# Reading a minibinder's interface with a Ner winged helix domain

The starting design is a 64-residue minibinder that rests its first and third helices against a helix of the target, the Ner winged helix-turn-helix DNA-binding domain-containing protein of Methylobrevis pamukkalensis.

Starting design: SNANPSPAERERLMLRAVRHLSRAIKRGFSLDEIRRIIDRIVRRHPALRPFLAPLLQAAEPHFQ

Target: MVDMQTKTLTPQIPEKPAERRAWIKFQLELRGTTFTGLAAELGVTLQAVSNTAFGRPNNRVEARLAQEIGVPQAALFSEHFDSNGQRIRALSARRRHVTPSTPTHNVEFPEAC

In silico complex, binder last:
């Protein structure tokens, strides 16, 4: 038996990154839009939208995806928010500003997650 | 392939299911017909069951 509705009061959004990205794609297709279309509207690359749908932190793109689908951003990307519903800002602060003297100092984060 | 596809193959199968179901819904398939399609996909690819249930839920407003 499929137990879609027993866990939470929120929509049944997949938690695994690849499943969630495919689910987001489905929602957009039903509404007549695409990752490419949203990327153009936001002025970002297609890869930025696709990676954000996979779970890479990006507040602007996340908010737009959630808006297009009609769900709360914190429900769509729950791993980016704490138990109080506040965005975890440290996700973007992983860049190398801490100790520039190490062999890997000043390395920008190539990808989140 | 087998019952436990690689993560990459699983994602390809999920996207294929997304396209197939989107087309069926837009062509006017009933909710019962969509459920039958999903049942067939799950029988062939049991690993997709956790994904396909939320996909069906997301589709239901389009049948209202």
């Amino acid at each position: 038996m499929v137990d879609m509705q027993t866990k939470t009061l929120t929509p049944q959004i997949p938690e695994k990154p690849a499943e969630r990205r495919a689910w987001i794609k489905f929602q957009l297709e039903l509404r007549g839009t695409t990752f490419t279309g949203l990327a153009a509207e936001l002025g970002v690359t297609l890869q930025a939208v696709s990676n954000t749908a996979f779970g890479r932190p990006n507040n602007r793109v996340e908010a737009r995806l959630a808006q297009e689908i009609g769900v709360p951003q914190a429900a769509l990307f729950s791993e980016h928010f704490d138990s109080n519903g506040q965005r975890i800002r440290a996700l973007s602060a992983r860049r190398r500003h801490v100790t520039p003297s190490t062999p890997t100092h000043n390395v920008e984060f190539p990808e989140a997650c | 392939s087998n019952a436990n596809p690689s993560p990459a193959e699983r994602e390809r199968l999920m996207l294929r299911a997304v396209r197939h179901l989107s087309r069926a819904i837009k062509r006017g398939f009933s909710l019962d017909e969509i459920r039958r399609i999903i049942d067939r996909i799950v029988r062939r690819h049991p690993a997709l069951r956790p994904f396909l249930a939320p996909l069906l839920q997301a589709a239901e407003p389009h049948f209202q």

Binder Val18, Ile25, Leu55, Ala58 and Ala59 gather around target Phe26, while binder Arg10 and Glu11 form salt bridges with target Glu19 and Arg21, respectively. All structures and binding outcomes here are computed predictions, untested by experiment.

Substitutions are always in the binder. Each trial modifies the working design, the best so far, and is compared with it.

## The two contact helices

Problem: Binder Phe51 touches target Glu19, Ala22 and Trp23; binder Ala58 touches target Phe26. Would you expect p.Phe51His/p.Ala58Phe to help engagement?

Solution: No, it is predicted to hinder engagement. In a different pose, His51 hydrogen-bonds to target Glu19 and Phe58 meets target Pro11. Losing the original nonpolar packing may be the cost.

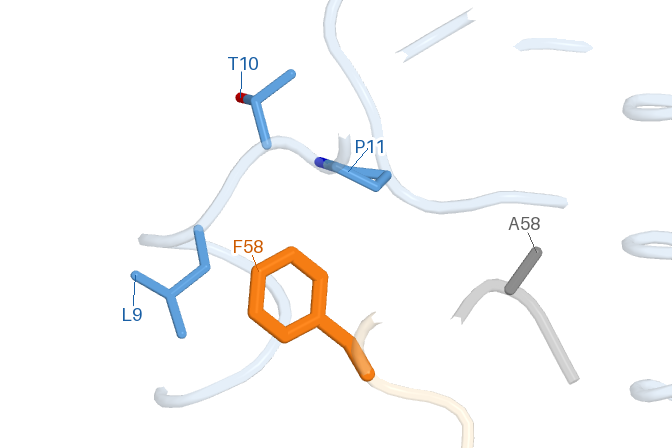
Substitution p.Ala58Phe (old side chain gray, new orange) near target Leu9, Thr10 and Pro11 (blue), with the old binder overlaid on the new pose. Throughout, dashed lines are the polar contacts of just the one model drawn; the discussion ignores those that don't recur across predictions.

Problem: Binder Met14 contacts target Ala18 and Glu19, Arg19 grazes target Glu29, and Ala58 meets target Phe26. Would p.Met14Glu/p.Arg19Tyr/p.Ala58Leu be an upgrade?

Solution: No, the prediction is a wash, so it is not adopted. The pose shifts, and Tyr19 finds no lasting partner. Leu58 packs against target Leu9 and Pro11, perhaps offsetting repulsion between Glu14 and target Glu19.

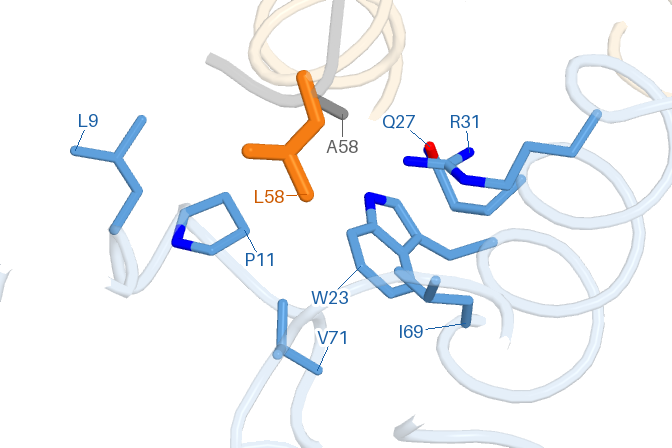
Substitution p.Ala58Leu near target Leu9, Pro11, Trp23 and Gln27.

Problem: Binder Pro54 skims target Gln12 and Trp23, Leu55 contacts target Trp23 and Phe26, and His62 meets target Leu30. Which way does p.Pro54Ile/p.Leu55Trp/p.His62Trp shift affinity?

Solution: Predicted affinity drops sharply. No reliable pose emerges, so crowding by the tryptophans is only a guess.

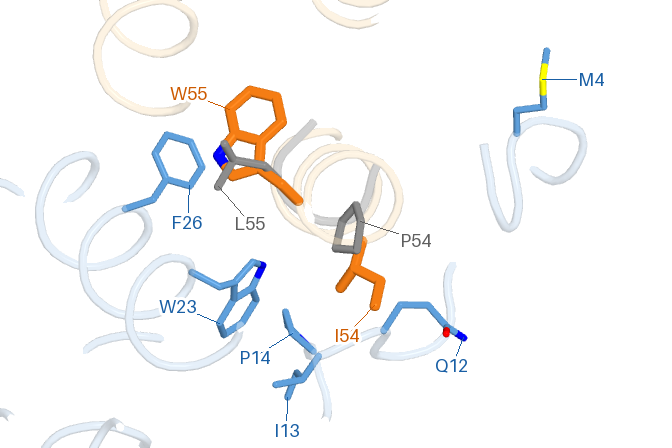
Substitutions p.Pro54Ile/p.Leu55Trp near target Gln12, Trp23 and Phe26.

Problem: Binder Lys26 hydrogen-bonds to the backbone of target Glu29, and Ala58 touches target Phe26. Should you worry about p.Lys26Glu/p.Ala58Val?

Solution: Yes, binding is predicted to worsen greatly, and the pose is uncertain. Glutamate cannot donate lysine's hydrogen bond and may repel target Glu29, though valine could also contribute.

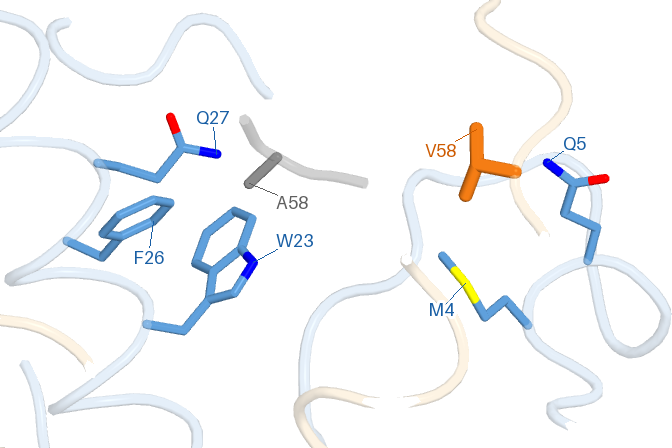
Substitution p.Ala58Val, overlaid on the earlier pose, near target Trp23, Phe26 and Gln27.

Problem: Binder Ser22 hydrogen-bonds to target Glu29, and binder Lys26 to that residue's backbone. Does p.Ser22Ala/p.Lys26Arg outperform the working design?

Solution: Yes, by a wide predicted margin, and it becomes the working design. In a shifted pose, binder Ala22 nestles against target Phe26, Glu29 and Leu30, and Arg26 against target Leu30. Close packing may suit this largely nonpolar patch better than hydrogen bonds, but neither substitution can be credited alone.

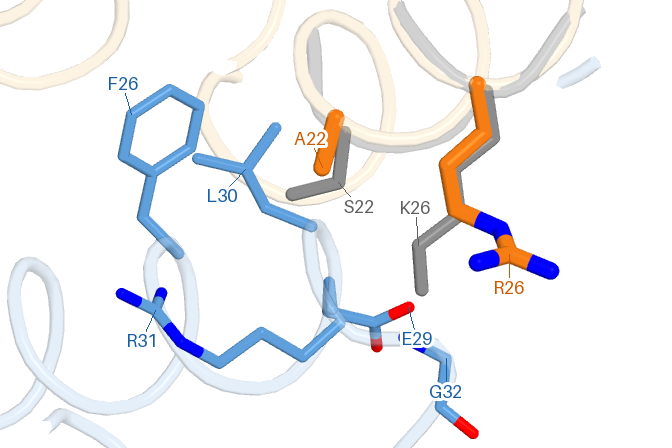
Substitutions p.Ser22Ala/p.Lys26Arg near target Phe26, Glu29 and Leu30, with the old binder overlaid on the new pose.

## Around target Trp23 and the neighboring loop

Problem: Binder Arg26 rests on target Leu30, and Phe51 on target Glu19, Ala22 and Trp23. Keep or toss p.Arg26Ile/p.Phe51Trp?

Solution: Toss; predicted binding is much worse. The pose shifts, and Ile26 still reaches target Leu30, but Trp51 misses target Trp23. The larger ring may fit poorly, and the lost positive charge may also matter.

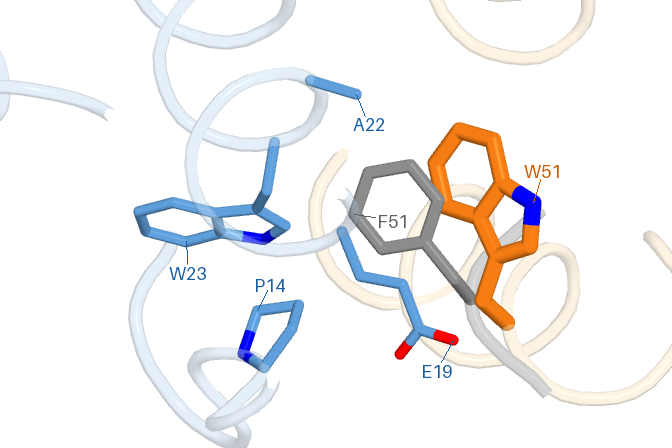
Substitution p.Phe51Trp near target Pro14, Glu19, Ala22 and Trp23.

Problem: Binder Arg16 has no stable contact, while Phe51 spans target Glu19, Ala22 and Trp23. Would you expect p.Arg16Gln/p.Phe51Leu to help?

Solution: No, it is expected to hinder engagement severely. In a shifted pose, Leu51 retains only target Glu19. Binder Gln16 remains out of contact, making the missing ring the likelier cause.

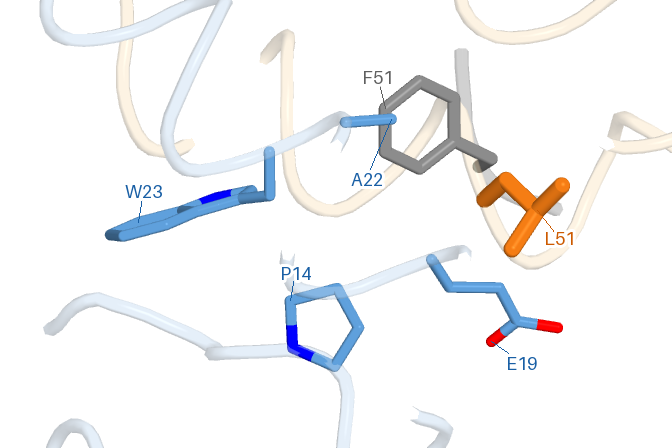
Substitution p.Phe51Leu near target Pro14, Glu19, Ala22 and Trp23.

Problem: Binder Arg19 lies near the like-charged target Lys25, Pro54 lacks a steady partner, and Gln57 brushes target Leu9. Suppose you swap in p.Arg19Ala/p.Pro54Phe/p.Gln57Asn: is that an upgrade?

The task: Each line from the start of the listing above through the line containing "In silico complex, binder" should be copied exactly, please, with no other lines added.

Written response:
# Reading a minibinder's interface with a Ner winged helix domain

The starting design is a 64-residue minibinder that rests its first and third helices against a helix of the target, the Ner winged helix-turn-helix DNA-binding domain-containing protein of Methylobrevis pamukkalensis.

Starting design: SNANPSPAERERLMLRAVRHLSRAIKRGFSLDEIRRIIDRIVRRHPALRPFLAPLLQAAEPHFQ

Target: MVDMQTKTLTPQIPEKPAERRAWIKFQLELRGTTFTGLAAELGVTLQAVSNTAFGRPNNRVEARLAQEIGVPQAALFSEHFDSNGQRIRALSARRRHVTPSTPTHNVEFPEAC

In silico complex, binder last:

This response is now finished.